Читаем Ингрид Кавен полностью

«От той воскресной загородной поездки у меня в памяти осталась машина, которая очень тихо съезжает с дороги, так, будто бы траектория ее движения была тщательно рассчитана, и след от этой траектории отпечатывается на дороге, точно машина действовала совершенно самостоятельно, и потом – хохочущая Магдалена, которая спихивает меня на землю, – два бурлескных эпизода, обрамляющих остальное. Между ними, как белое пятно на географической карте, неизведанная земля без названия или постыдная темная зона в мозгу. Все осталось там, в ярком свете; свет слепил и все скрыла тень. Центральный эпизод, самый важный, цель поездки стерлась, исчезла, остались только границы, передняя планка и задняя, и маленькие по бокам, в общем, словно можно только ходить вокруг этой невероятной правды. Значительно раньше, подростком, я слышала разговоры, будто, чтобы обмануть пассажиров тех поездов, скрипачи играли танго, или пела свою «Палому» Росита Серрано, этот «чилийский соловей», и это навсегда застряло у меня в мозгу, пусть оно плохо вяжется с остальной моей жизнью – сигаретами с гашишем, первыми театральными ролями, кино, бурными и веселыми романами. Да, тех людей увозили под звуки скрипок, чтобы не слышно было, как они плачут, – веселенький такой кич. Когда в жизни слишком много музыки, значит, нас обманывают.

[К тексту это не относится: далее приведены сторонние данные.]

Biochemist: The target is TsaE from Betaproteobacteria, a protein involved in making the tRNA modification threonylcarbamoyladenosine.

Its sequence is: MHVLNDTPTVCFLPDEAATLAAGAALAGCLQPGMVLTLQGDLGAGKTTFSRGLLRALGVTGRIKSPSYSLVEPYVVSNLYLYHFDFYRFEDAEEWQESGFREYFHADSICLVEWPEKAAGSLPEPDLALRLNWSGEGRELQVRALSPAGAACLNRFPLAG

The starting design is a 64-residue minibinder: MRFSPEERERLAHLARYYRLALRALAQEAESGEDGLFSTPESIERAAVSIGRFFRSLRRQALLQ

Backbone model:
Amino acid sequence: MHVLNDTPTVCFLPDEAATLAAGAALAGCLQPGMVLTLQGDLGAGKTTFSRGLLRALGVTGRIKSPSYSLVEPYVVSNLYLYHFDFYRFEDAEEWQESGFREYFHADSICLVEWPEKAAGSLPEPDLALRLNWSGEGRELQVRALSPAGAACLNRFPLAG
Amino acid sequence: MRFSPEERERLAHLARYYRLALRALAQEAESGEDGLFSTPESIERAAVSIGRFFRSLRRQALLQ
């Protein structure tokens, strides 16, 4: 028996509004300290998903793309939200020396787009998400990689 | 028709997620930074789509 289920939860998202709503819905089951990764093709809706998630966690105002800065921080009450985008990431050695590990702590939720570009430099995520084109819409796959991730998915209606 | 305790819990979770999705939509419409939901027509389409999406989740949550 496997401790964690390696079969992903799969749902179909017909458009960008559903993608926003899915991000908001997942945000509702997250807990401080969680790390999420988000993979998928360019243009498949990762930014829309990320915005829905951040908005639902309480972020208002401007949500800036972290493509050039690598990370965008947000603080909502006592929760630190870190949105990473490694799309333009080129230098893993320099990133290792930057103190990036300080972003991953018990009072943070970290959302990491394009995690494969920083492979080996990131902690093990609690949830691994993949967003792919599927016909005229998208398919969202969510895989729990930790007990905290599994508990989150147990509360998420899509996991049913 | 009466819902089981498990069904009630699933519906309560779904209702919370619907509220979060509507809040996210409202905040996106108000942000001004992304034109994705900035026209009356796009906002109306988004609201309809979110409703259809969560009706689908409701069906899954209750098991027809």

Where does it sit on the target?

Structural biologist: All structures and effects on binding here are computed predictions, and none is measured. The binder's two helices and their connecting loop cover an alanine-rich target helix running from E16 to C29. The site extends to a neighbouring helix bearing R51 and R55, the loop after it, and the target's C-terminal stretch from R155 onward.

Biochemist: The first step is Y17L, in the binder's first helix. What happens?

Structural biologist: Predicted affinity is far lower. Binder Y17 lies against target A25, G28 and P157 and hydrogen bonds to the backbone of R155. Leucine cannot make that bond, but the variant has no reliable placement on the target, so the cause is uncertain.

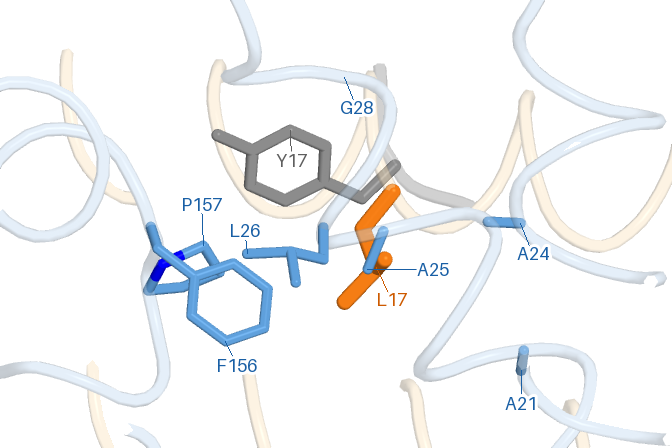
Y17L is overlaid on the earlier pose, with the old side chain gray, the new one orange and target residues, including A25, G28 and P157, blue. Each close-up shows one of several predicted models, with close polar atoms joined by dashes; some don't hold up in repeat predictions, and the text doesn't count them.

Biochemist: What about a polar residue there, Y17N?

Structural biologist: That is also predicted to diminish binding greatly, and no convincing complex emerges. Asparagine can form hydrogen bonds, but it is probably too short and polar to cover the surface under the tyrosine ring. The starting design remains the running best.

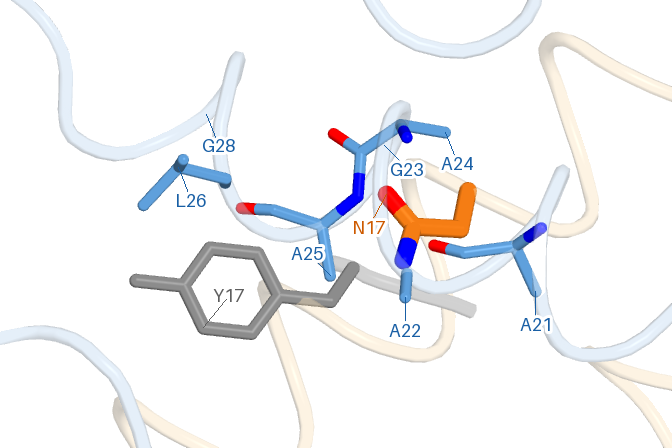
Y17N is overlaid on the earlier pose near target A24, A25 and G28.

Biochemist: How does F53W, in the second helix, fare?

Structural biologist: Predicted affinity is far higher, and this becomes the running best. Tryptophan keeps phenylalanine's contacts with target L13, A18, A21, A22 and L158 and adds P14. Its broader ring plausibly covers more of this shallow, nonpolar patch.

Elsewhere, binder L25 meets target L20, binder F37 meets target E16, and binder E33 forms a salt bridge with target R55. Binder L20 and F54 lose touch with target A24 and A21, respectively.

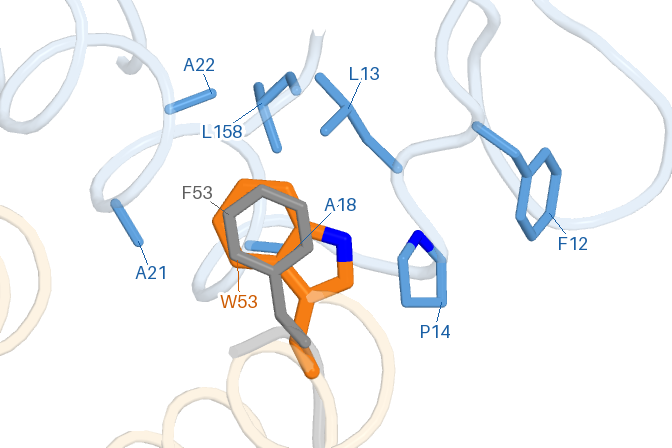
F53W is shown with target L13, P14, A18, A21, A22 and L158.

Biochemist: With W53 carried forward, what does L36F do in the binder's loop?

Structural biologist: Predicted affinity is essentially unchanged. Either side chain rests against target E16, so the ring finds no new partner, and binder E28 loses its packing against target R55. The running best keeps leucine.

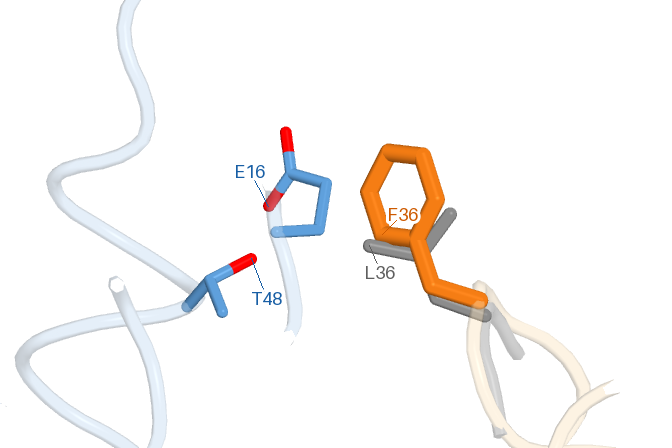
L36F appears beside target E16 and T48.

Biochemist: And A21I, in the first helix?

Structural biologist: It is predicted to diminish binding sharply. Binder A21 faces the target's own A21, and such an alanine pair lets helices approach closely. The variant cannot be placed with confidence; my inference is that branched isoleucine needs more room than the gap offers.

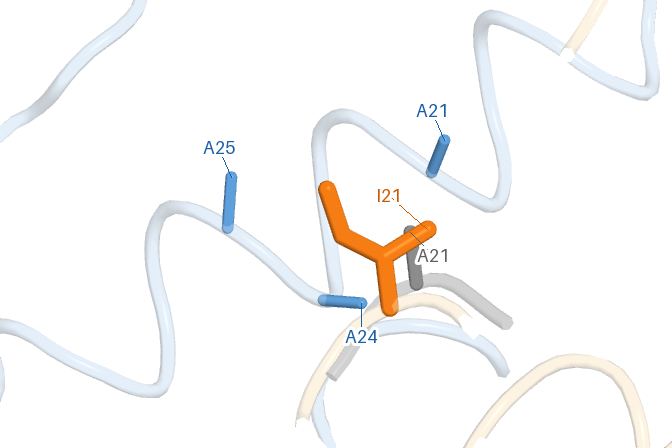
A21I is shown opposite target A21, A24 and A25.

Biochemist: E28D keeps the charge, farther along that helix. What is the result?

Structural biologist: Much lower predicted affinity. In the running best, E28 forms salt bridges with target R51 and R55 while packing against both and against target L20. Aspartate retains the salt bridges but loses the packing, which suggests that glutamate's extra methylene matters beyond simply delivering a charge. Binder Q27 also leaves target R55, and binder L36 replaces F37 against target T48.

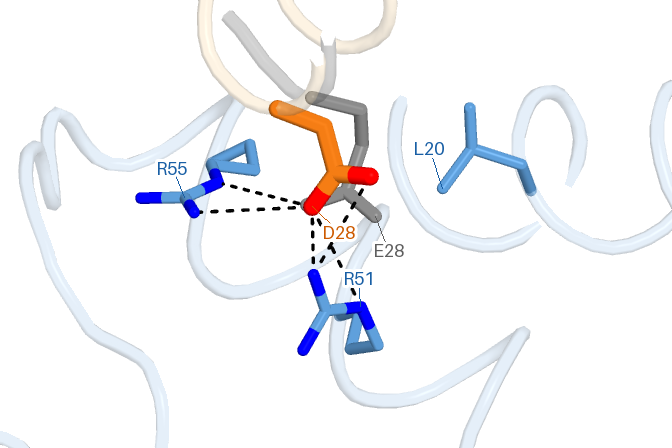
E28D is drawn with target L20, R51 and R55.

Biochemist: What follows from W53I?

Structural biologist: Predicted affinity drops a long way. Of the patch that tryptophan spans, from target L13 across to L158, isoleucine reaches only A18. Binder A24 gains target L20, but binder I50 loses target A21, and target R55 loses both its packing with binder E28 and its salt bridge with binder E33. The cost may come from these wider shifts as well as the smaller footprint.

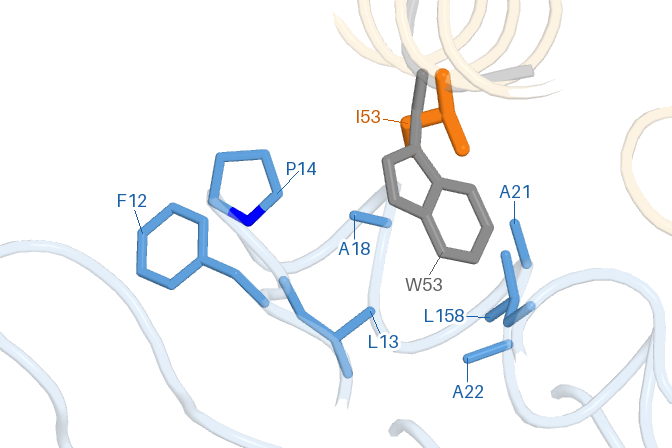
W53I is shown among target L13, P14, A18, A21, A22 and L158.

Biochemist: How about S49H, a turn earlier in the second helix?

«Поезд мчится и мчится у меня в памяти: «И быстрей и шибче воли…» Когда «Риты Митсуко» спели это по радио, на телевидении, перед глазами у меня вновь встала та теплушка: я с мамой, бабушкой и сестрой еду в сторону, противоположную той, куда увозили тех других, кто поднимался в вагон под звуки «Паломы». Под конец войны снова понадобился тот же полузабытый вагон. Хотя места, конечно, в том вагоне было предостаточно: никто назад не вернулся, для меня было место… может быть, оно досталось мне от другой маленькой девочки? Когда ехали туда в запертой теплушке, под мерное позвякивание цепей читали Тору, а обратно моя бабушка Катарина пела псалмы из Нового Завета. Бомбы, падавшие на Киль, внушали мне страх и восторг, послевоенные руины для ребенка были чем-то чудесным, до тех пор, пока я не узнала, что такое Дахау…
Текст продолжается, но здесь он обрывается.